WiFi Protected Setup

Posted on 5 2026

WiFi Protected Setup (WPS) is a network security standard introduced in 2006, designed to make it easier to connect devices to a WiFi network without manually entering the SSID and passphrase. It works via two mechanisms: a push button on the router, or an eight-digit PIN.

The push button method is relatively benign. Press the button on the router and press the WPS button on the device within two minutes. They negotiate the connection automatically.

The PIN method is not benign. It has a fundamental design flaw: the eight-digit PIN is validated in two four-digit halves, which reduces the effective keyspace from 100,000,000 combinations to 11,000. A brute force attack can recover the PIN in a matter of hours. Once the PIN is known, an attacker has permanent access to the network passphrase regardless of how many times the passphrase is changed, because WPS will always reveal it.

This vulnerability was publicly disclosed in 2011 and has never been fixed because fixing it would require a new standard. Routers that shipped with WPS enabled in 2006 were still shipping with it enabled in 2019. Some routers implemented a lockout after repeated failed attempts; many did not.

The current position

WPS is disabled by default on UniFi devices and is not exposed through the UniFi Network application interface.
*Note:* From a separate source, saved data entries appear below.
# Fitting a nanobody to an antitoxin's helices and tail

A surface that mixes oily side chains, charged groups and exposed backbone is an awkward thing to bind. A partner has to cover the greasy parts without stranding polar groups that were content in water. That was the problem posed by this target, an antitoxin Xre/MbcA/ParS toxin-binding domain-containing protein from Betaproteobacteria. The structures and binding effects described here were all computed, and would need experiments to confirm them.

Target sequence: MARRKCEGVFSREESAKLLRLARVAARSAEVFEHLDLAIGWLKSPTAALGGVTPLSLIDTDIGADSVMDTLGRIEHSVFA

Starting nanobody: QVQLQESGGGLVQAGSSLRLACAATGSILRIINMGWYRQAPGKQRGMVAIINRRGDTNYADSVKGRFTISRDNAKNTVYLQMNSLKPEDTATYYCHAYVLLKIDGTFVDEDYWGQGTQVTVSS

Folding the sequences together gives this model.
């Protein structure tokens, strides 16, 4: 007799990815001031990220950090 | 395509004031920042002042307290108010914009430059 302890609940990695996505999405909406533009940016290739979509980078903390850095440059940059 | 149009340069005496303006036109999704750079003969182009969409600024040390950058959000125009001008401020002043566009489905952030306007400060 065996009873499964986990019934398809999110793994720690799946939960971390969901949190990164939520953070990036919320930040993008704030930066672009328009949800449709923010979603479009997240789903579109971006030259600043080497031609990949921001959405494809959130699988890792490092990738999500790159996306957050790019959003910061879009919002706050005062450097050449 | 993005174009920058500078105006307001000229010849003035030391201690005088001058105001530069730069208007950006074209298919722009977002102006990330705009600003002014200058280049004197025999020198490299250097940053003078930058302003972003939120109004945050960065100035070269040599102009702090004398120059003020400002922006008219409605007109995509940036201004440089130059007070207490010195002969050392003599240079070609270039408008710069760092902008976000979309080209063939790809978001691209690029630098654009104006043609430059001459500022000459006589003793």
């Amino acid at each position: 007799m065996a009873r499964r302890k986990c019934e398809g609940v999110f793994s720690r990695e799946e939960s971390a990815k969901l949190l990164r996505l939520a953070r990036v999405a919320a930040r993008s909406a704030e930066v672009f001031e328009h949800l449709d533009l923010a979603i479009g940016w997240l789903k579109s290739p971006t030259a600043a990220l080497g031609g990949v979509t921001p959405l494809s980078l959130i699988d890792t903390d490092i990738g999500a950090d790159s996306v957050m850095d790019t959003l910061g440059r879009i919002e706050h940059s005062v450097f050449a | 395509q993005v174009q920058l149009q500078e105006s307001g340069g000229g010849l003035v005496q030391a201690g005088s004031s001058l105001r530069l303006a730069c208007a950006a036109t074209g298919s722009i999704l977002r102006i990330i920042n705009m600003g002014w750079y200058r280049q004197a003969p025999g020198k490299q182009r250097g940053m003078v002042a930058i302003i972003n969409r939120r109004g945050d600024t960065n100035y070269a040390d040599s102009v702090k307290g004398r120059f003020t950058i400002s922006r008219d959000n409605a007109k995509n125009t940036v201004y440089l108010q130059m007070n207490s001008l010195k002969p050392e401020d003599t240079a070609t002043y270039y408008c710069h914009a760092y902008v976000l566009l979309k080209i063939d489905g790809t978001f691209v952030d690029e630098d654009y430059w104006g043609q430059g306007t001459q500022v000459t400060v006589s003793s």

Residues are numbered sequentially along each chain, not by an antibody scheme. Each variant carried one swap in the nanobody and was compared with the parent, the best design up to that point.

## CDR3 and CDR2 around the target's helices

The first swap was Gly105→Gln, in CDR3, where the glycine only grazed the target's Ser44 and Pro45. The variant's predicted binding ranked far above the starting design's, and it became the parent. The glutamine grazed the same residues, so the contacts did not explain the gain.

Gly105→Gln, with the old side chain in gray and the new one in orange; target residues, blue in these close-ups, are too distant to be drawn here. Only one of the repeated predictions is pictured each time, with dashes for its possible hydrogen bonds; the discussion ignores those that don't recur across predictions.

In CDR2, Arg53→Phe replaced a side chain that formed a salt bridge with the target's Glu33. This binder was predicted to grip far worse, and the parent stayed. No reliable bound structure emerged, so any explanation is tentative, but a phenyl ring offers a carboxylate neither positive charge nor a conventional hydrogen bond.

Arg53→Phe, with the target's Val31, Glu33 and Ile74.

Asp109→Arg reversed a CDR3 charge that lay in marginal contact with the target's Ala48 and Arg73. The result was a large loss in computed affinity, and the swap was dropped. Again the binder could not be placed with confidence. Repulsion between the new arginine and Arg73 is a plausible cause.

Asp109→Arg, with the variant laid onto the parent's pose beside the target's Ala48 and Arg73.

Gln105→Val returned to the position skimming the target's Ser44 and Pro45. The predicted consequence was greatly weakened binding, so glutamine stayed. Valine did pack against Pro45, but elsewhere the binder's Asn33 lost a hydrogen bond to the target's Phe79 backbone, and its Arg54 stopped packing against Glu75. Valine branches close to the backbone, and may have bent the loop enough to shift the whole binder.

There is no configuration path in UniFi to enable WPS. This is the correct decision.

The wireless page of this series explicitly recommends against enabling WPS and the configuration described there reflects that: no WPS, strong Diceware passphrases stored in KeePassXC.

The alternative

The inconvenience WPS was designed to solve, entering a long WiFi passphrase on devices with awkward input methods, is better addressed by:

QR code sharing: the UniFi mobile app and most modern phones can generate and scan a QR code that encodes the SSID and passphrase. Scanning it connects the device without typing. No security trade-off, no PIN vulnerability.

KeePassXC autofill: for devices with browsers, KeePassXC stores the passphrase and fills it when needed.

The passphrase itself: a five-word Diceware passphrase like timid bingle heath duck flow is both strong and typeable, even on a TV remote or a game console’s on-screen keyboard. It is not as convenient as a button press, but it is also not a security vulnerability that has been publicly exploitable for fifteen years.

Summary

WPS is off. It stays off. There is nothing to configure here.

If you are ever in a situation where a device refuses to connect without WPS enabled, that is useful information about that device’s security posture. Consider whether it belongs on a trusted VLAN or whether the IoT VLAN is a more appropriate home for it.